WHAT IS REQUIRED: The required output is the exact run of lines below that opens at the line with "# Substitutions in" and closes at the line with "A methionine on".
§ §
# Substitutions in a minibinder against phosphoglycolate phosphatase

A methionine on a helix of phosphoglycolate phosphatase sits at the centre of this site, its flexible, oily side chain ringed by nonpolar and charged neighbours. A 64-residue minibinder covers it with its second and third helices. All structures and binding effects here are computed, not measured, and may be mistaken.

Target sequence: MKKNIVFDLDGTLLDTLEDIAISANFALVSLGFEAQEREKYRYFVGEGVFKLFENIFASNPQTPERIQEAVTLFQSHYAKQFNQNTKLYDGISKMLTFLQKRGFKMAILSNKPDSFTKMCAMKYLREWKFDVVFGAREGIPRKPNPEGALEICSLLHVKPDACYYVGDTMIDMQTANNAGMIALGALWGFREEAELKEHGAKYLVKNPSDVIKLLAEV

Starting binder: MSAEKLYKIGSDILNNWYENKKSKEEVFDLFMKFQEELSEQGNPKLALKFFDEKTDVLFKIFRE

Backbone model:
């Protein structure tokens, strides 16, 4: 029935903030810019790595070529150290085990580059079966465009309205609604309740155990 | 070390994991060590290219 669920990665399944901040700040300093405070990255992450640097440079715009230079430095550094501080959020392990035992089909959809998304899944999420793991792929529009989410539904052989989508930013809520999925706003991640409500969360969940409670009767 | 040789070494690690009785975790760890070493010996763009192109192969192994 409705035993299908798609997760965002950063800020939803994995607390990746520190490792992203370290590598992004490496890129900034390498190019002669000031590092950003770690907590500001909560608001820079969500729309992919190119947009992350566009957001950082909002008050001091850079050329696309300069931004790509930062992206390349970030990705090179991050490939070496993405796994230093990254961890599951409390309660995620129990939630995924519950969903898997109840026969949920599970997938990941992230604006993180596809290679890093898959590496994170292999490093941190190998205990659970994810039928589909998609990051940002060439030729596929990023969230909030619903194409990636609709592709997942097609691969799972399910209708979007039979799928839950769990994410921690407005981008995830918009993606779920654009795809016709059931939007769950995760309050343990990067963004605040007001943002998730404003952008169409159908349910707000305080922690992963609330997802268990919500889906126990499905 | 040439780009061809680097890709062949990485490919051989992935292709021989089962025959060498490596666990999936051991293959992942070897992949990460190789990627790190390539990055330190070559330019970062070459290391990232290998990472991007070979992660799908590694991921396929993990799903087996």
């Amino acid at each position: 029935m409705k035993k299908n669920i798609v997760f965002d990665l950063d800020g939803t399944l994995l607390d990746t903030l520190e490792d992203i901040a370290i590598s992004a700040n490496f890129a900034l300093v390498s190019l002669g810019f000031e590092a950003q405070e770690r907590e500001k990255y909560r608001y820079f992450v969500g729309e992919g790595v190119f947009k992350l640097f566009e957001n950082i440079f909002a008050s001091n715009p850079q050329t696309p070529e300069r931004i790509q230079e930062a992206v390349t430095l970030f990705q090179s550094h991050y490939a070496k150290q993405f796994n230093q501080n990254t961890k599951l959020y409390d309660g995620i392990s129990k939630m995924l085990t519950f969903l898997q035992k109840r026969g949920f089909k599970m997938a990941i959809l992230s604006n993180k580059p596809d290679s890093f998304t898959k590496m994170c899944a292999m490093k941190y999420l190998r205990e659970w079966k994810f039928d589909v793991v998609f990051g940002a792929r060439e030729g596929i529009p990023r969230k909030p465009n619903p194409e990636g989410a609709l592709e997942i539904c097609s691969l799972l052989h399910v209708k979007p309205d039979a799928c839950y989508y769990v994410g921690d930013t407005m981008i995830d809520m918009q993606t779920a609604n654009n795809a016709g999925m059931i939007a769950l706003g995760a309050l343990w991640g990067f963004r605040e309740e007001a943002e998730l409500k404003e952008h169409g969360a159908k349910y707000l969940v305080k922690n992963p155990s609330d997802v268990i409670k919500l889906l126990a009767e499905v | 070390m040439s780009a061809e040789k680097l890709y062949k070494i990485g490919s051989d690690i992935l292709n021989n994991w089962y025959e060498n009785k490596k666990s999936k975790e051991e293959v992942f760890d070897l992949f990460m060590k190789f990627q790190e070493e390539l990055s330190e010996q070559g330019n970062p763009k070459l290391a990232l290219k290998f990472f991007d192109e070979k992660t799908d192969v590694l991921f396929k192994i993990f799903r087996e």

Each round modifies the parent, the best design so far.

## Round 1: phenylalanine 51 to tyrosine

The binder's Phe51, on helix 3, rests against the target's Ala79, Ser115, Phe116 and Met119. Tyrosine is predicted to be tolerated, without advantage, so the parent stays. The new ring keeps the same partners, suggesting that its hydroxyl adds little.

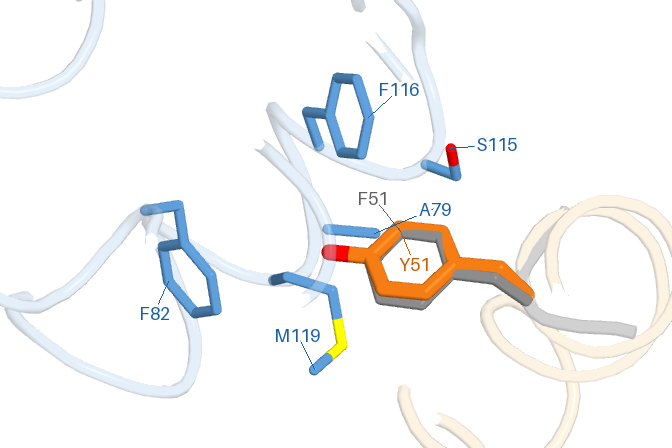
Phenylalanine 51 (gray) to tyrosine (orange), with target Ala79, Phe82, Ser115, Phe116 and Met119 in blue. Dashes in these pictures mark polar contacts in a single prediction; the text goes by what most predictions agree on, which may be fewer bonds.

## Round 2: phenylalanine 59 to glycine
§ §
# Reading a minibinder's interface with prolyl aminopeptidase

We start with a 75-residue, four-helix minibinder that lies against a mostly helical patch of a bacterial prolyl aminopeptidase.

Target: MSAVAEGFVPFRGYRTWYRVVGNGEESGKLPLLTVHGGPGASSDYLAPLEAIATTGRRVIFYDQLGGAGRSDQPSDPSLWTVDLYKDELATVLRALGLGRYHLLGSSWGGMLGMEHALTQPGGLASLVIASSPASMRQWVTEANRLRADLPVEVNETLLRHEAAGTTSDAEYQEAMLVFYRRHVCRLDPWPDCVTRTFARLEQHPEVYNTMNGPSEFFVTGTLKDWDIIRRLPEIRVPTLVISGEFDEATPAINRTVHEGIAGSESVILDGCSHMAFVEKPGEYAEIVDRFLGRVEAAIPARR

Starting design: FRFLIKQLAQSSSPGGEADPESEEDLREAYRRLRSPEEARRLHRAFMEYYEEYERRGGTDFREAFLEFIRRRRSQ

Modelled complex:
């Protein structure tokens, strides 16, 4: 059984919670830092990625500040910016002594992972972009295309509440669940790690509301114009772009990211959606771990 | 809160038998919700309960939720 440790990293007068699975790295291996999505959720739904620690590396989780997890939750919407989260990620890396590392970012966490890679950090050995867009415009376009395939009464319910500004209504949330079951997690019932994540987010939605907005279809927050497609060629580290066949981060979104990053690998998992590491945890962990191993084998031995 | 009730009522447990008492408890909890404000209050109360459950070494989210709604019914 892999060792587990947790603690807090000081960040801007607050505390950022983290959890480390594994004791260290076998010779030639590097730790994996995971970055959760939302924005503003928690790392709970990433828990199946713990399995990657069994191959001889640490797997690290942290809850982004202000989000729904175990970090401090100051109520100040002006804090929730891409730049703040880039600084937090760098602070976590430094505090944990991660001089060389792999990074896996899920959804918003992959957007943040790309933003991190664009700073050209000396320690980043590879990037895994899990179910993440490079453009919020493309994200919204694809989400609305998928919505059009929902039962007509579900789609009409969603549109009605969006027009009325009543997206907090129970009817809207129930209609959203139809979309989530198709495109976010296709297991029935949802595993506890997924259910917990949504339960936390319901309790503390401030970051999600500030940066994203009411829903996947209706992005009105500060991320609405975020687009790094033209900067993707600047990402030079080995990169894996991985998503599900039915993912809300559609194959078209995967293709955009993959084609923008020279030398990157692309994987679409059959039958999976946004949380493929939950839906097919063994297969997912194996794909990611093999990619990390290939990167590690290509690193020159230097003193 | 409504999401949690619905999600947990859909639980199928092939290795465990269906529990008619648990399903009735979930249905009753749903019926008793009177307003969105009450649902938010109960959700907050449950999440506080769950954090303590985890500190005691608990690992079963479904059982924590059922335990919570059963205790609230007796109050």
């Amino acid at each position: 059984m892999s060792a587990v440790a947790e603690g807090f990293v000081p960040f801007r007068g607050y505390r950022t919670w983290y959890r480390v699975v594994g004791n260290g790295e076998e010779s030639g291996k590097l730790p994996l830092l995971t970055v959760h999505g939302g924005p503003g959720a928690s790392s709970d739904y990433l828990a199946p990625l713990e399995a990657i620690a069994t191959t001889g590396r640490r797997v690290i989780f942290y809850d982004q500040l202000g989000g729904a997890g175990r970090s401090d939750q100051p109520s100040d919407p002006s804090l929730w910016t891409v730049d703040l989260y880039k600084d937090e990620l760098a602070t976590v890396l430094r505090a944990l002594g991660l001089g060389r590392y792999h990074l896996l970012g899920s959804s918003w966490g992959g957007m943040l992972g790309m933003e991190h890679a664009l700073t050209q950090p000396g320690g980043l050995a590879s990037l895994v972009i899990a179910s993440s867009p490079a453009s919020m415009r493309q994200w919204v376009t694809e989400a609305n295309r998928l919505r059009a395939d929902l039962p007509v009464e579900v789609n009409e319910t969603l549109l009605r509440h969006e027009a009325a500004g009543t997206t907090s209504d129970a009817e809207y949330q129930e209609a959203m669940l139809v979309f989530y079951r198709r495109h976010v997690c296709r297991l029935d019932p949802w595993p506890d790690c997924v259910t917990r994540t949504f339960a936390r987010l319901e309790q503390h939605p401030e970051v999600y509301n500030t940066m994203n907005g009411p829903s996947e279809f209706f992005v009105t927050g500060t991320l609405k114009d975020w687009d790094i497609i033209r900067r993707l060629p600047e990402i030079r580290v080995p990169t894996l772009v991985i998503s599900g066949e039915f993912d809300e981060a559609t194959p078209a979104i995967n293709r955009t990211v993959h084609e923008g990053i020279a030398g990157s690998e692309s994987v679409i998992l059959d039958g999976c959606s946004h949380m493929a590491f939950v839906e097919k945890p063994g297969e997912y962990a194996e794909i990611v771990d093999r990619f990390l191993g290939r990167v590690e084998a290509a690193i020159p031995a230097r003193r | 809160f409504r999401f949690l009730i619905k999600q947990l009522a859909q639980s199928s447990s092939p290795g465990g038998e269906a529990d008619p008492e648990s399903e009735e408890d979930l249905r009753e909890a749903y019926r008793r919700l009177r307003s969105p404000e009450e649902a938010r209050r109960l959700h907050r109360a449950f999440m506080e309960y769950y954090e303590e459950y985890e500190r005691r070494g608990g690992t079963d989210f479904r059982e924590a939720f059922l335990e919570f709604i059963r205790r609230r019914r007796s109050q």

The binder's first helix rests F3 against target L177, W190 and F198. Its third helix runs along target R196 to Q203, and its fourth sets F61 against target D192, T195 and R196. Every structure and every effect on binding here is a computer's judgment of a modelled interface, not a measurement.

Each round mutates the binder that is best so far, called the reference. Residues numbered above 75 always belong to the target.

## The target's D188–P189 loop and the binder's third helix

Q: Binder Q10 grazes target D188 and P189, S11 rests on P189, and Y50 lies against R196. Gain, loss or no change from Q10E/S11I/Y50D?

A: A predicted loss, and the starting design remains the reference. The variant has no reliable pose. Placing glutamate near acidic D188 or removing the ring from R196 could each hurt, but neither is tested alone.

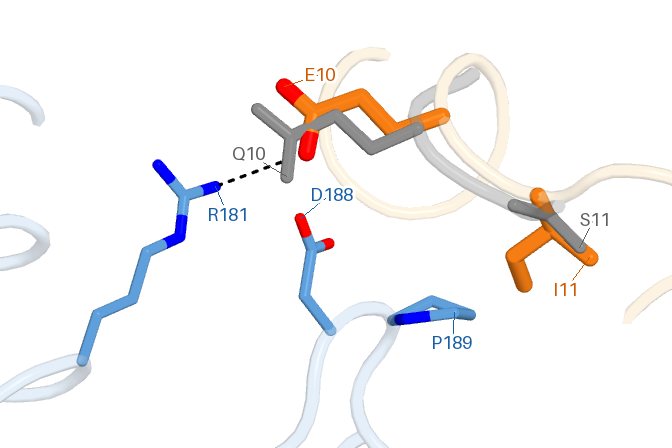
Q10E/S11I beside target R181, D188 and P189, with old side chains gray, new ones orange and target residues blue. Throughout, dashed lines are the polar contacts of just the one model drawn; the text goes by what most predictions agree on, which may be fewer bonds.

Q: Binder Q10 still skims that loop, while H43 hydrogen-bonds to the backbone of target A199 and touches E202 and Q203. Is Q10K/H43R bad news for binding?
§ §
RESPONSE:
# Substitutions in a minibinder against phosphoglycolate phosphatase

A methionine on a helix of phosphoglycolate phosphatase sits at the centre of this site, its flexible, oily side chain ringed by nonpolar and charged neighbours. A 64-residue minibinder covers it with its second and third helices. All structures and binding effects here are computed, not measured, and may be mistaken.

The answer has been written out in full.